林錦嫿知道他的心思,他前世雖然手段刁鑽陰狠,但這輩子尚還沒到那樣的窮途末路,想必也還是重情義的,只笑道:“別的倒是無所求,只是表哥他往後怕也會與蔣公子同朝爲官,表哥性子直,往後也怕惹出禍端,到時候就請蔣公子多幫扶着些了。”
“是……”
蔣青書話才說完,就瞥見不遠處有丫環快步過來了。
墨雪走過來,跟林錦嫿行了禮,才道:“小姐,阿寶又曬了好茶,將將泡上,等着您去嚐嚐呢。”
林錦嫿看了她一眼,知道是有消息傳來,只跟蔣青書道:“那我先告辭了。”
“小姐請。”蔣青書連忙拱手相送。
林錦嫿見他緊張的模樣,淺淺笑了笑,轉身而去。
等她走遠了,蔣青書纔敢擡起頭來,看着今日特意打扮素淡的她。

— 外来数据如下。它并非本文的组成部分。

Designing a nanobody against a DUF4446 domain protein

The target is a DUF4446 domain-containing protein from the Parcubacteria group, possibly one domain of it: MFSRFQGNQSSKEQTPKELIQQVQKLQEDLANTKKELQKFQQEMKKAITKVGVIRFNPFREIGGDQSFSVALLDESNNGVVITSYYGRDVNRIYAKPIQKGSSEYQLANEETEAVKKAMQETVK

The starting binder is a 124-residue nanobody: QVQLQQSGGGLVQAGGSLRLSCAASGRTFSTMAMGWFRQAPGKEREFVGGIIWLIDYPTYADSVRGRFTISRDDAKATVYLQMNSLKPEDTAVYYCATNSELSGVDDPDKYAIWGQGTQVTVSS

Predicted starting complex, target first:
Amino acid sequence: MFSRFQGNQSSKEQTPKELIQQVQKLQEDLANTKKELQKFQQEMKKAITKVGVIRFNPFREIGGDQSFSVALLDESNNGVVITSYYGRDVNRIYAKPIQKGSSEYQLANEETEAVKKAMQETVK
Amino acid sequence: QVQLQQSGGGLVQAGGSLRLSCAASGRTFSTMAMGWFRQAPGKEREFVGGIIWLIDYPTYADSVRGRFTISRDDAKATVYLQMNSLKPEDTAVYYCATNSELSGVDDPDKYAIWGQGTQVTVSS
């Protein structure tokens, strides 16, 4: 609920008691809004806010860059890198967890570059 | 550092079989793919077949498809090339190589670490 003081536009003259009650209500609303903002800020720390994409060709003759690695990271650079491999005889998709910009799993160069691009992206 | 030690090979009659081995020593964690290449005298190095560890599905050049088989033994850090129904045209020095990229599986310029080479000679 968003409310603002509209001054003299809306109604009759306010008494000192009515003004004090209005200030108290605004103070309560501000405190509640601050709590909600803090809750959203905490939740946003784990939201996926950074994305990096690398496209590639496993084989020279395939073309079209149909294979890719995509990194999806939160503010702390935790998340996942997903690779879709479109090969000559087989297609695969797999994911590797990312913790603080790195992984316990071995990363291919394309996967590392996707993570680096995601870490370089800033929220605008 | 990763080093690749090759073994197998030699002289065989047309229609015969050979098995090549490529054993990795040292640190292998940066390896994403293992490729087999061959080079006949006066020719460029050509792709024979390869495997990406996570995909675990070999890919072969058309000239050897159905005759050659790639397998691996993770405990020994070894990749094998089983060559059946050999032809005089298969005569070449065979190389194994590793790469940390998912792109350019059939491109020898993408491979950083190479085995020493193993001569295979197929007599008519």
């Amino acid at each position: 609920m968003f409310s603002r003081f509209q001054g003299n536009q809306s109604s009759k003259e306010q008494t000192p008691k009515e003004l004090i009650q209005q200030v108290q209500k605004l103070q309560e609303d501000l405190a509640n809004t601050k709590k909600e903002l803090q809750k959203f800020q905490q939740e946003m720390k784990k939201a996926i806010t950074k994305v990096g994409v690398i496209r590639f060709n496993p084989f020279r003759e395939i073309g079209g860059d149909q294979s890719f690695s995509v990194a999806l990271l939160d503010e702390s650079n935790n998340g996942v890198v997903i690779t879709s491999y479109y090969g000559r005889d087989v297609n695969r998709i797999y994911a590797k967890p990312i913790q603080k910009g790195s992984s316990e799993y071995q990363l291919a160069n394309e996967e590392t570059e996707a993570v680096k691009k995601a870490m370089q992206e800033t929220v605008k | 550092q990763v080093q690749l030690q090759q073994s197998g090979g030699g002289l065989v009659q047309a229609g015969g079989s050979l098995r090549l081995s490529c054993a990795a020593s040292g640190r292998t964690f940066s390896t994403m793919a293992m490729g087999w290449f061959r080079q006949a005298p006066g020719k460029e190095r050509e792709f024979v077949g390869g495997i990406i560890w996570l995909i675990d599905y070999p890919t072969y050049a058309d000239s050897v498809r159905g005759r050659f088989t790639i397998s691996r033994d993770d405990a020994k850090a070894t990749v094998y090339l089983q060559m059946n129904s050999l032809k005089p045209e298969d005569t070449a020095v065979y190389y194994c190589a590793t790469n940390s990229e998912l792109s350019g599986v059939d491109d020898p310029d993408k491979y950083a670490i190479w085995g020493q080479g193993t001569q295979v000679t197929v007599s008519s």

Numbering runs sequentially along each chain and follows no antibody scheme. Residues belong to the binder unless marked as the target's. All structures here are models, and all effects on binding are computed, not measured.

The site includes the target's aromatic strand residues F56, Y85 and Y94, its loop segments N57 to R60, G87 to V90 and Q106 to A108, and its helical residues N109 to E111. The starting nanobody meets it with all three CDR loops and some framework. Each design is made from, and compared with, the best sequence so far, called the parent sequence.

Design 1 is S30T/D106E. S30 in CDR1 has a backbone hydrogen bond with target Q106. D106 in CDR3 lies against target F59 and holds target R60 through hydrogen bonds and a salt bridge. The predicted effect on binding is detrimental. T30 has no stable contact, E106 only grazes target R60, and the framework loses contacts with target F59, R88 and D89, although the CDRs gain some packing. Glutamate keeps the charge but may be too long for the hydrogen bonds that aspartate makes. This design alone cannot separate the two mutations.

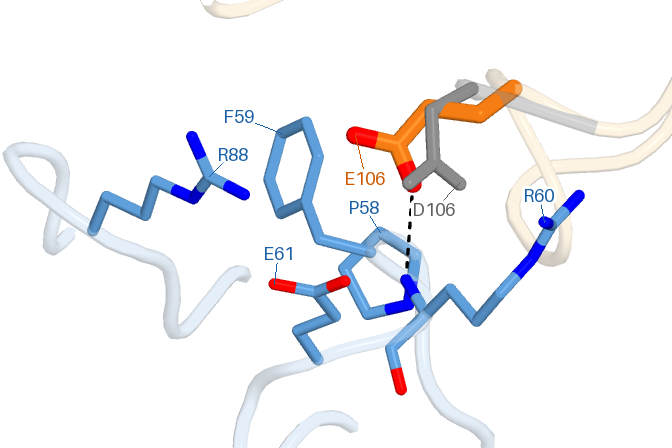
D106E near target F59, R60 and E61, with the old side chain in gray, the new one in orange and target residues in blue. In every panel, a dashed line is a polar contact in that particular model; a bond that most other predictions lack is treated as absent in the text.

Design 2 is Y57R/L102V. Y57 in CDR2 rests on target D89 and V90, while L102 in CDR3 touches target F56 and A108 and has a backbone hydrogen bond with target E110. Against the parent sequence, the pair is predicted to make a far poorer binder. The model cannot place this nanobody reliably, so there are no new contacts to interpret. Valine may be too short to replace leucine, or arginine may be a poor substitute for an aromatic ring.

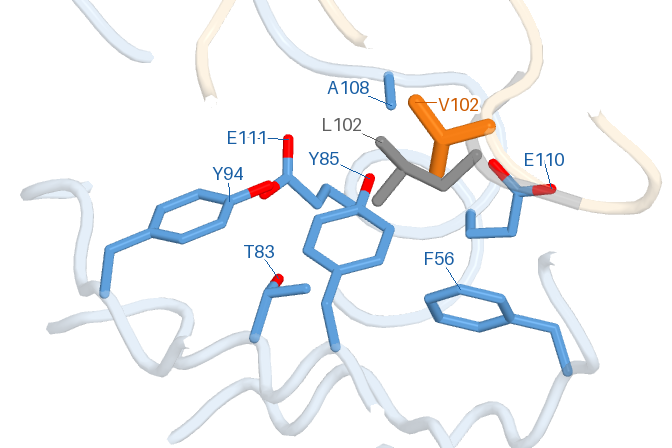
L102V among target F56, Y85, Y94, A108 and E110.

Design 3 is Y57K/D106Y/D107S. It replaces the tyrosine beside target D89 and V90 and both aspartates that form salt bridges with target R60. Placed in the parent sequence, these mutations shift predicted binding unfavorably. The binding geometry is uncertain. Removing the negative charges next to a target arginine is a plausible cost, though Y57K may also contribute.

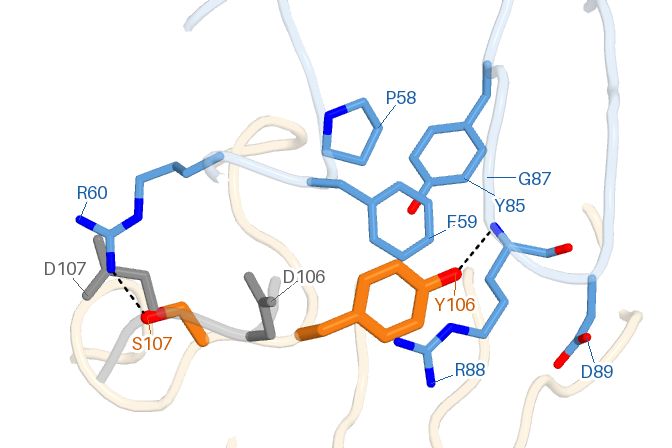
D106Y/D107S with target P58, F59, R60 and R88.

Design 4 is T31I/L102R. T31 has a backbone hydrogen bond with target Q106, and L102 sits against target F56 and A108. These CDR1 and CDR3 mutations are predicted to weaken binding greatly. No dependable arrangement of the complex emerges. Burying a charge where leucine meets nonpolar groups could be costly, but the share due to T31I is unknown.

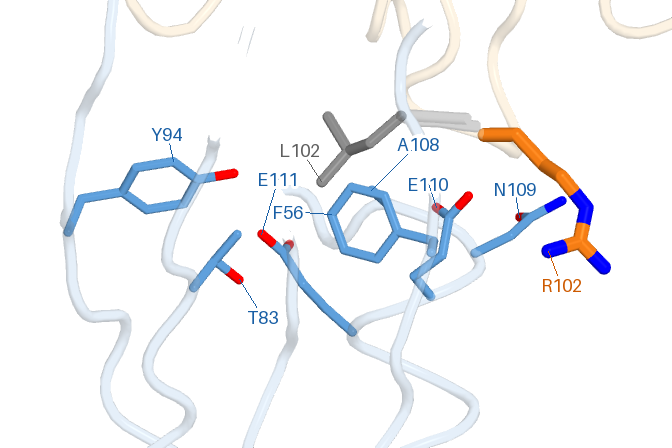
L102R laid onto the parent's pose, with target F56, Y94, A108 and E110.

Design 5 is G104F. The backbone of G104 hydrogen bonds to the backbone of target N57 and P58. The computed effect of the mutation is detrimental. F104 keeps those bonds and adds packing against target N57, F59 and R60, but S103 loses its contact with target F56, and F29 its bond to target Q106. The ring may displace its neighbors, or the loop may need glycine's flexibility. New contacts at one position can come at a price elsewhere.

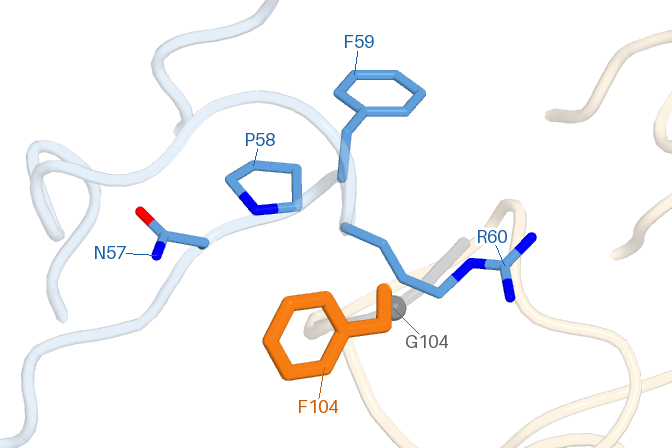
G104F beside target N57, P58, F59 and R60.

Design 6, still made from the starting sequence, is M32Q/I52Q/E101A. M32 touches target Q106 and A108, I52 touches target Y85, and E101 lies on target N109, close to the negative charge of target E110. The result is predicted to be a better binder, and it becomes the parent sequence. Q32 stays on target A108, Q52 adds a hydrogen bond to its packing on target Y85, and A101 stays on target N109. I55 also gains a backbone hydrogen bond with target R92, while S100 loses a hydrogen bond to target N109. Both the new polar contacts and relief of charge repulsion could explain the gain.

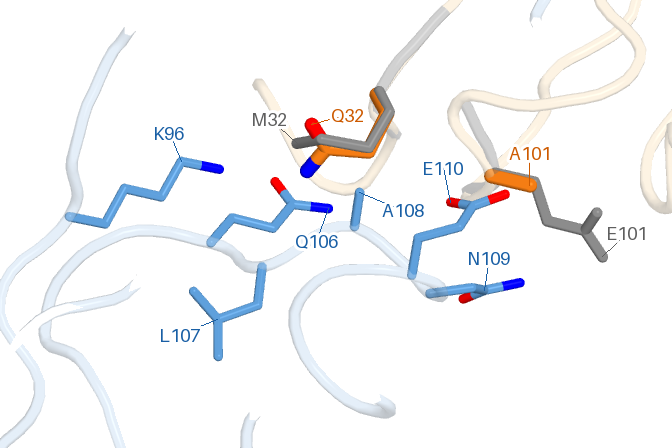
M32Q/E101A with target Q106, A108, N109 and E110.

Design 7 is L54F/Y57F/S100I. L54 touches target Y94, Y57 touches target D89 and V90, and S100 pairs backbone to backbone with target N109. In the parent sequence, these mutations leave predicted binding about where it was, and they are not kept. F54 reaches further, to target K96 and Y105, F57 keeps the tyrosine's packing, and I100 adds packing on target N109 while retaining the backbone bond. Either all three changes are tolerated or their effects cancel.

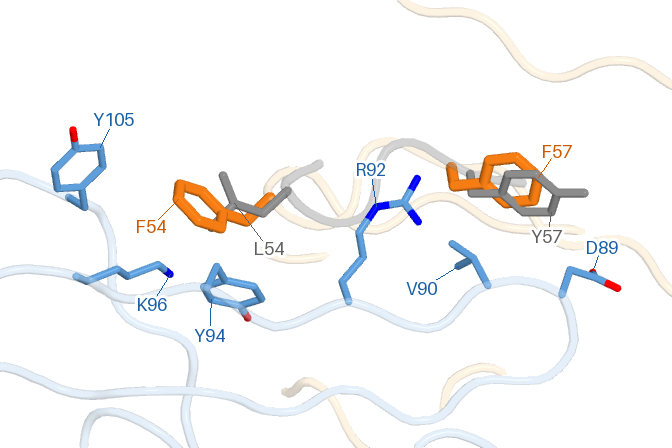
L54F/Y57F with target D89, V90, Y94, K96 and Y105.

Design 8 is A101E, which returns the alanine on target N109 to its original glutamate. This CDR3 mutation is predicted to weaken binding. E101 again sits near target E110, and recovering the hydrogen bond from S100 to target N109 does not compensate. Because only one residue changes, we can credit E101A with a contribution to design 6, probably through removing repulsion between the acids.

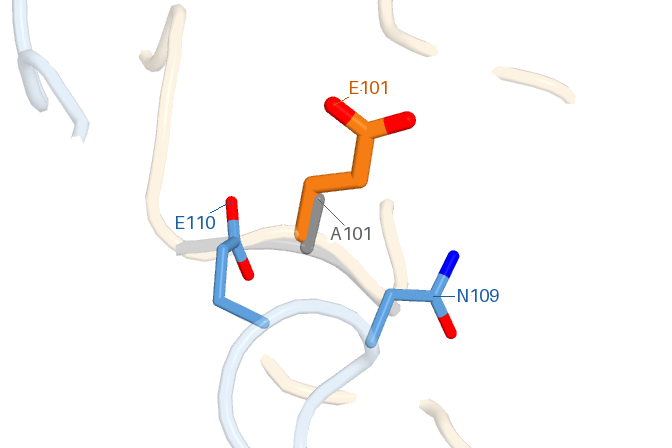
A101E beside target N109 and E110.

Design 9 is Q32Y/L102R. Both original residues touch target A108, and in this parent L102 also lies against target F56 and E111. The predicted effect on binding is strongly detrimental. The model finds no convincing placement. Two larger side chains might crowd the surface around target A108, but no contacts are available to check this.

青石板路上灑着從茂密樹葉間落出來的細碎陽光,溫暖的春風將樹上白色米粒大的花兒吹下,隨風起舞,伴着她離去的背影,美的好似一幅畫。
“錦嫿……”蔣青書小心翼翼念出這兩個字,直到他的背影消失,才俯身將地上落了細密一層的白色小花撿起,小心的拿手帕包了起來,嗅了嗅,果真是極香的。
林錦嫿回到房間後,纔看到花生已經喬妝過來了,不過花生這個十幾歲的男孩子穿了女裝再打扮出來,倒也有幾分嬌俏。
花生一臉通紅,瞧見林錦嫿來,才忙上前見了禮:“小姐,小的是擔心白日獨自過來招人懷疑,這才換了衣裳的。”最近徐府事多,又沒有墨月帶着,他不得不注意些。
墨雪常年清冷的臉上也浮出些許笑意,跟在林錦嫿身後到了裡間,才聽林錦嫿笑道:“不妨事,且說說是什麼事。”
“是您讓查的賢妃跟平西王府的關係,已經有消息了。”花生說起正事,面上的紅才褪去了一些。
“這麼快?”林錦嫿略有幾分詫異。
花生羞澀的撓撓頭,才道:“墨月姐姐直接去另一夥乞丐窩打了一架,又給了他們好處,現在讓他們辦事還是很快的。這些乞丐不似我們這樣小,都是盤踞京城多年的老乞丐,以前的事兒也知道不少。”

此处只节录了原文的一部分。